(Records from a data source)

----------------

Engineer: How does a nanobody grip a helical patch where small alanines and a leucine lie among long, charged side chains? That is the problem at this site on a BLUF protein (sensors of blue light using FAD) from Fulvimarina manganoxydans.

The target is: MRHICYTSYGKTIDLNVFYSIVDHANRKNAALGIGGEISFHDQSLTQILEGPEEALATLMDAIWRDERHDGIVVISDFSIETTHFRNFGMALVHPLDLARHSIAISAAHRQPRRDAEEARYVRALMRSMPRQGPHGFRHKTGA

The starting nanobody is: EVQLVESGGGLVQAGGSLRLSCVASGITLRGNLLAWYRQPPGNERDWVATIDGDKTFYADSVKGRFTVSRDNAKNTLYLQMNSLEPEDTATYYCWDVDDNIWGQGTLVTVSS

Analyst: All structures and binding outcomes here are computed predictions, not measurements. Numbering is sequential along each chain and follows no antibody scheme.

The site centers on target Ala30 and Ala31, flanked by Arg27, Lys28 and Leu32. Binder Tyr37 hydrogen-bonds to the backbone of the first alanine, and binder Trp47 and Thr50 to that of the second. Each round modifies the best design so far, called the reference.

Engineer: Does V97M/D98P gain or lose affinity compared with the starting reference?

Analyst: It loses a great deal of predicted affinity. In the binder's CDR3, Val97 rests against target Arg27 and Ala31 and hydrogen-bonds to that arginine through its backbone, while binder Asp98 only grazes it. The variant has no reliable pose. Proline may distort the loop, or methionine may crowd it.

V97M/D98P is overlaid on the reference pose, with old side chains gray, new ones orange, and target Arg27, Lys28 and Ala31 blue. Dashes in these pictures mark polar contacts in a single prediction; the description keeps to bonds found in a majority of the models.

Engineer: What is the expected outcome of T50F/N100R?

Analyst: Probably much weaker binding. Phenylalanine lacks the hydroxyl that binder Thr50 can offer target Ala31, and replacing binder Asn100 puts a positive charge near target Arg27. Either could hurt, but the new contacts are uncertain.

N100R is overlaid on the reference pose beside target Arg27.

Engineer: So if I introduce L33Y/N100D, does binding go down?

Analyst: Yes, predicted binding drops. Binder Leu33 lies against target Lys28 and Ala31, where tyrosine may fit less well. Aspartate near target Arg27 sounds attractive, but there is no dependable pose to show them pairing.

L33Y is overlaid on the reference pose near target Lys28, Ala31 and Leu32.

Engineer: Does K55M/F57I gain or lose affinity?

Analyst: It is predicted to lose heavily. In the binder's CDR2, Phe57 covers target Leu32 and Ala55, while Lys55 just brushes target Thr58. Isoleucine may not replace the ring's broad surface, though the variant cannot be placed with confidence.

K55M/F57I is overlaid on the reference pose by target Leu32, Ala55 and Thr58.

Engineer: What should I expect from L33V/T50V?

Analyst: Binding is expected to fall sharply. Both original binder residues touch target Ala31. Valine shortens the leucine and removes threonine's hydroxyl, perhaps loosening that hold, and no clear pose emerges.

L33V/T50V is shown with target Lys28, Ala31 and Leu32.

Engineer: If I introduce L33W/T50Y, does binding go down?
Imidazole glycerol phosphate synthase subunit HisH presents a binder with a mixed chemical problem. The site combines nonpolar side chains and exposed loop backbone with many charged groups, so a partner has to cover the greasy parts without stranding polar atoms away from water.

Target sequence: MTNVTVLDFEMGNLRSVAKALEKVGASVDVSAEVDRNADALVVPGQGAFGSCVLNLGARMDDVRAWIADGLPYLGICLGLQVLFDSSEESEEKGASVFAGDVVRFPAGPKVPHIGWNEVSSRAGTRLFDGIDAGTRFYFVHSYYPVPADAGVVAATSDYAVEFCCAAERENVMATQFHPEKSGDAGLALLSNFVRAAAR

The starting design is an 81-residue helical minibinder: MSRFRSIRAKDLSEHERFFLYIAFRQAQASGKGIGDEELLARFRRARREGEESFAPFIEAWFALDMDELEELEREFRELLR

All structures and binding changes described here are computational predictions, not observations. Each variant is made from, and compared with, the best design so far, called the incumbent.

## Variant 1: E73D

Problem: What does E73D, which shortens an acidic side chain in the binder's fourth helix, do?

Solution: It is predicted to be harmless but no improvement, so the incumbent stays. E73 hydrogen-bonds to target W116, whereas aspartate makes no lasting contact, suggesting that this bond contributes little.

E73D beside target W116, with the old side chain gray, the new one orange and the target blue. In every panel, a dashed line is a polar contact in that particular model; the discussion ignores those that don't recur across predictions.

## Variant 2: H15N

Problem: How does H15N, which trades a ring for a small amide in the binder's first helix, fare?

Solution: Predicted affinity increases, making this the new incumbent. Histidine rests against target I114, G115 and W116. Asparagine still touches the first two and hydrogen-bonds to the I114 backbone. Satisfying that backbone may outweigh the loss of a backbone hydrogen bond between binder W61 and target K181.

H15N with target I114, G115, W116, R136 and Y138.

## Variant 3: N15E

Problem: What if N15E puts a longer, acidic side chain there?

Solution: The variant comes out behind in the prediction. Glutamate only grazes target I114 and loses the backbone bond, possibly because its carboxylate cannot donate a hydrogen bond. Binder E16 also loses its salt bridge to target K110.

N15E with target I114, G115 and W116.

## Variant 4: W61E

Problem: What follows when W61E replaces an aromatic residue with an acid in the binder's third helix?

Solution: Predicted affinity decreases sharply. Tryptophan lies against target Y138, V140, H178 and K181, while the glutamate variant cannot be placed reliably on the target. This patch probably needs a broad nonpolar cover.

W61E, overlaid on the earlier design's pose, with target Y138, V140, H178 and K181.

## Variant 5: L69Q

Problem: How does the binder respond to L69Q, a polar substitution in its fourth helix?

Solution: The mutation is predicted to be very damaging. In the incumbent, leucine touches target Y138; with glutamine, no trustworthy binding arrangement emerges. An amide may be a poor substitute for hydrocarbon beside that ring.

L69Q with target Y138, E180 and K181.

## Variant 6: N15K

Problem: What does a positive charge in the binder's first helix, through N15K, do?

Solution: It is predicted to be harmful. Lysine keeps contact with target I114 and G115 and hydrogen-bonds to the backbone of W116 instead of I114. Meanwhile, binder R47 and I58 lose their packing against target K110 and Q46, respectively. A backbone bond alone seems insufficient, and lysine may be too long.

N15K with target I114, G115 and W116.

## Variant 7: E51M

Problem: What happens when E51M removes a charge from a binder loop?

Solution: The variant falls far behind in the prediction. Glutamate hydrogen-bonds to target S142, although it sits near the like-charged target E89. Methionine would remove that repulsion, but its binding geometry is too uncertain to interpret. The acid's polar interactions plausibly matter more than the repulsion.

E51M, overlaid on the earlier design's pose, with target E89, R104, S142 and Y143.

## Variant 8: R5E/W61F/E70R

----------------

## WHAT THE TASK REQUIRES
Every record above must be set down again, word for word.

## TASK SOLUTION
Engineer: How does a nanobody grip a helical patch where small alanines and a leucine lie among long, charged side chains? That is the problem at this site on a BLUF protein (sensors of blue light using FAD) from Fulvimarina manganoxydans.

The target is: MRHICYTSYGKTIDLNVFYSIVDHANRKNAALGIGGEISFHDQSLTQILEGPEEALATLMDAIWRDERHDGIVVISDFSIETTHFRNFGMALVHPLDLARHSIAISAAHRQPRRDAEEARYVRALMRSMPRQGPHGFRHKTGA

The starting nanobody is: EVQLVESGGGLVQAGGSLRLSCVASGITLRGNLLAWYRQPPGNERDWVATIDGDKTFYADSVKGRFTVSRDNAKNTLYLQMNSLEPEDTATYYCWDVDDNIWGQGTLVTVSS

Analyst: All structures and binding outcomes here are computed predictions, not measurements. Numbering is sequential along each chain and follows no antibody scheme.

The site centers on target Ala30 and Ala31, flanked by Arg27, Lys28 and Leu32. Binder Tyr37 hydrogen-bonds to the backbone of the first alanine, and binder Trp47 and Thr50 to that of the second. Each round modifies the best design so far, called the reference.

Engineer: Does V97M/D98P gain or lose affinity compared with the starting reference?

Analyst: It loses a great deal of predicted affinity. In the binder's CDR3, Val97 rests against target Arg27 and Ala31 and hydrogen-bonds to that arginine through its backbone, while binder Asp98 only grazes it. The variant has no reliable pose. Proline may distort the loop, or methionine may crowd it.

V97M/D98P is overlaid on the reference pose, with old side chains gray, new ones orange, and target Arg27, Lys28 and Ala31 blue. Dashes in these pictures mark polar contacts in a single prediction; the description keeps to bonds found in a majority of the models.

Engineer: What is the expected outcome of T50F/N100R?

Analyst: Probably much weaker binding. Phenylalanine lacks the hydroxyl that binder Thr50 can offer target Ala31, and replacing binder Asn100 puts a positive charge near target Arg27. Either could hurt, but the new contacts are uncertain.

N100R is overlaid on the reference pose beside target Arg27.

Engineer: So if I introduce L33Y/N100D, does binding go down?

Analyst: Yes, predicted binding drops. Binder Leu33 lies against target Lys28 and Ala31, where tyrosine may fit less well. Aspartate near target Arg27 sounds attractive, but there is no dependable pose to show them pairing.

L33Y is overlaid on the reference pose near target Lys28, Ala31 and Leu32.

Engineer: Does K55M/F57I gain or lose affinity?

Analyst: It is predicted to lose heavily. In the binder's CDR2, Phe57 covers target Leu32 and Ala55, while Lys55 just brushes target Thr58. Isoleucine may not replace the ring's broad surface, though the variant cannot be placed with confidence.

K55M/F57I is overlaid on the reference pose by target Leu32, Ala55 and Thr58.

Engineer: What should I expect from L33V/T50V?

Analyst: Binding is expected to fall sharply. Both original binder residues touch target Ala31. Valine shortens the leucine and removes threonine's hydroxyl, perhaps loosening that hold, and no clear pose emerges.

L33V/T50V is shown with target Lys28, Ala31 and Leu32.

Engineer: If I introduce L33W/T50Y, does binding go down?
Imidazole glycerol phosphate synthase subunit HisH presents a binder with a mixed chemical problem. The site combines nonpolar side chains and exposed loop backbone with many charged groups, so a partner has to cover the greasy parts without stranding polar atoms away from water.

Target sequence: MTNVTVLDFEMGNLRSVAKALEKVGASVDVSAEVDRNADALVVPGQGAFGSCVLNLGARMDDVRAWIADGLPYLGICLGLQVLFDSSEESEEKGASVFAGDVVRFPAGPKVPHIGWNEVSSRAGTRLFDGIDAGTRFYFVHSYYPVPADAGVVAATSDYAVEFCCAAERENVMATQFHPEKSGDAGLALLSNFVRAAAR

The starting design is an 81-residue helical minibinder: MSRFRSIRAKDLSEHERFFLYIAFRQAQASGKGIGDEELLARFRRARREGEESFAPFIEAWFALDMDELEELEREFRELLR

All structures and binding changes described here are computational predictions, not observations. Each variant is made from, and compared with, the best design so far, called the incumbent.

## Variant 1: E73D

Problem: What does E73D, which shortens an acidic side chain in the binder's fourth helix, do?

Solution: It is predicted to be harmless but no improvement, so the incumbent stays. E73 hydrogen-bonds to target W116, whereas aspartate makes no lasting contact, suggesting that this bond contributes little.

E73D beside target W116, with the old side chain gray, the new one orange and the target blue. In every panel, a dashed line is a polar contact in that particular model; the discussion ignores those that don't recur across predictions.

## Variant 2: H15N

Problem: How does H15N, which trades a ring for a small amide in the binder's first helix, fare?

Solution: Predicted affinity increases, making this the new incumbent. Histidine rests against target I114, G115 and W116. Asparagine still touches the first two and hydrogen-bonds to the I114 backbone. Satisfying that backbone may outweigh the loss of a backbone hydrogen bond between binder W61 and target K181.

H15N with target I114, G115, W116, R136 and Y138.

## Variant 3: N15E

Problem: What if N15E puts a longer, acidic side chain there?

Solution: The variant comes out behind in the prediction. Glutamate only grazes target I114 and loses the backbone bond, possibly because its carboxylate cannot donate a hydrogen bond. Binder E16 also loses its salt bridge to target K110.

N15E with target I114, G115 and W116.

## Variant 4: W61E

Problem: What follows when W61E replaces an aromatic residue with an acid in the binder's third helix?

Solution: Predicted affinity decreases sharply. Tryptophan lies against target Y138, V140, H178 and K181, while the glutamate variant cannot be placed reliably on the target. This patch probably needs a broad nonpolar cover.

W61E, overlaid on the earlier design's pose, with target Y138, V140, H178 and K181.

## Variant 5: L69Q

Problem: How does the binder respond to L69Q, a polar substitution in its fourth helix?

Solution: The mutation is predicted to be very damaging. In the incumbent, leucine touches target Y138; with glutamine, no trustworthy binding arrangement emerges. An amide may be a poor substitute for hydrocarbon beside that ring.

L69Q with target Y138, E180 and K181.

## Variant 6: N15K

Problem: What does a positive charge in the binder's first helix, through N15K, do?

Solution: It is predicted to be harmful. Lysine keeps contact with target I114 and G115 and hydrogen-bonds to the backbone of W116 instead of I114. Meanwhile, binder R47 and I58 lose their packing against target K110 and Q46, respectively. A backbone bond alone seems insufficient, and lysine may be too long.

N15K with target I114, G115 and W116.

## Variant 7: E51M

Problem: What happens when E51M removes a charge from a binder loop?

Solution: The variant falls far behind in the prediction. Glutamate hydrogen-bonds to target S142, although it sits near the like-charged target E89. Methionine would remove that repulsion, but its binding geometry is too uncertain to interpret. The acid's polar interactions plausibly matter more than the repulsion.

E51M, overlaid on the earlier design's pose, with target E89, R104, S142 and Y143.

## Variant 8: R5E/W61F/E70R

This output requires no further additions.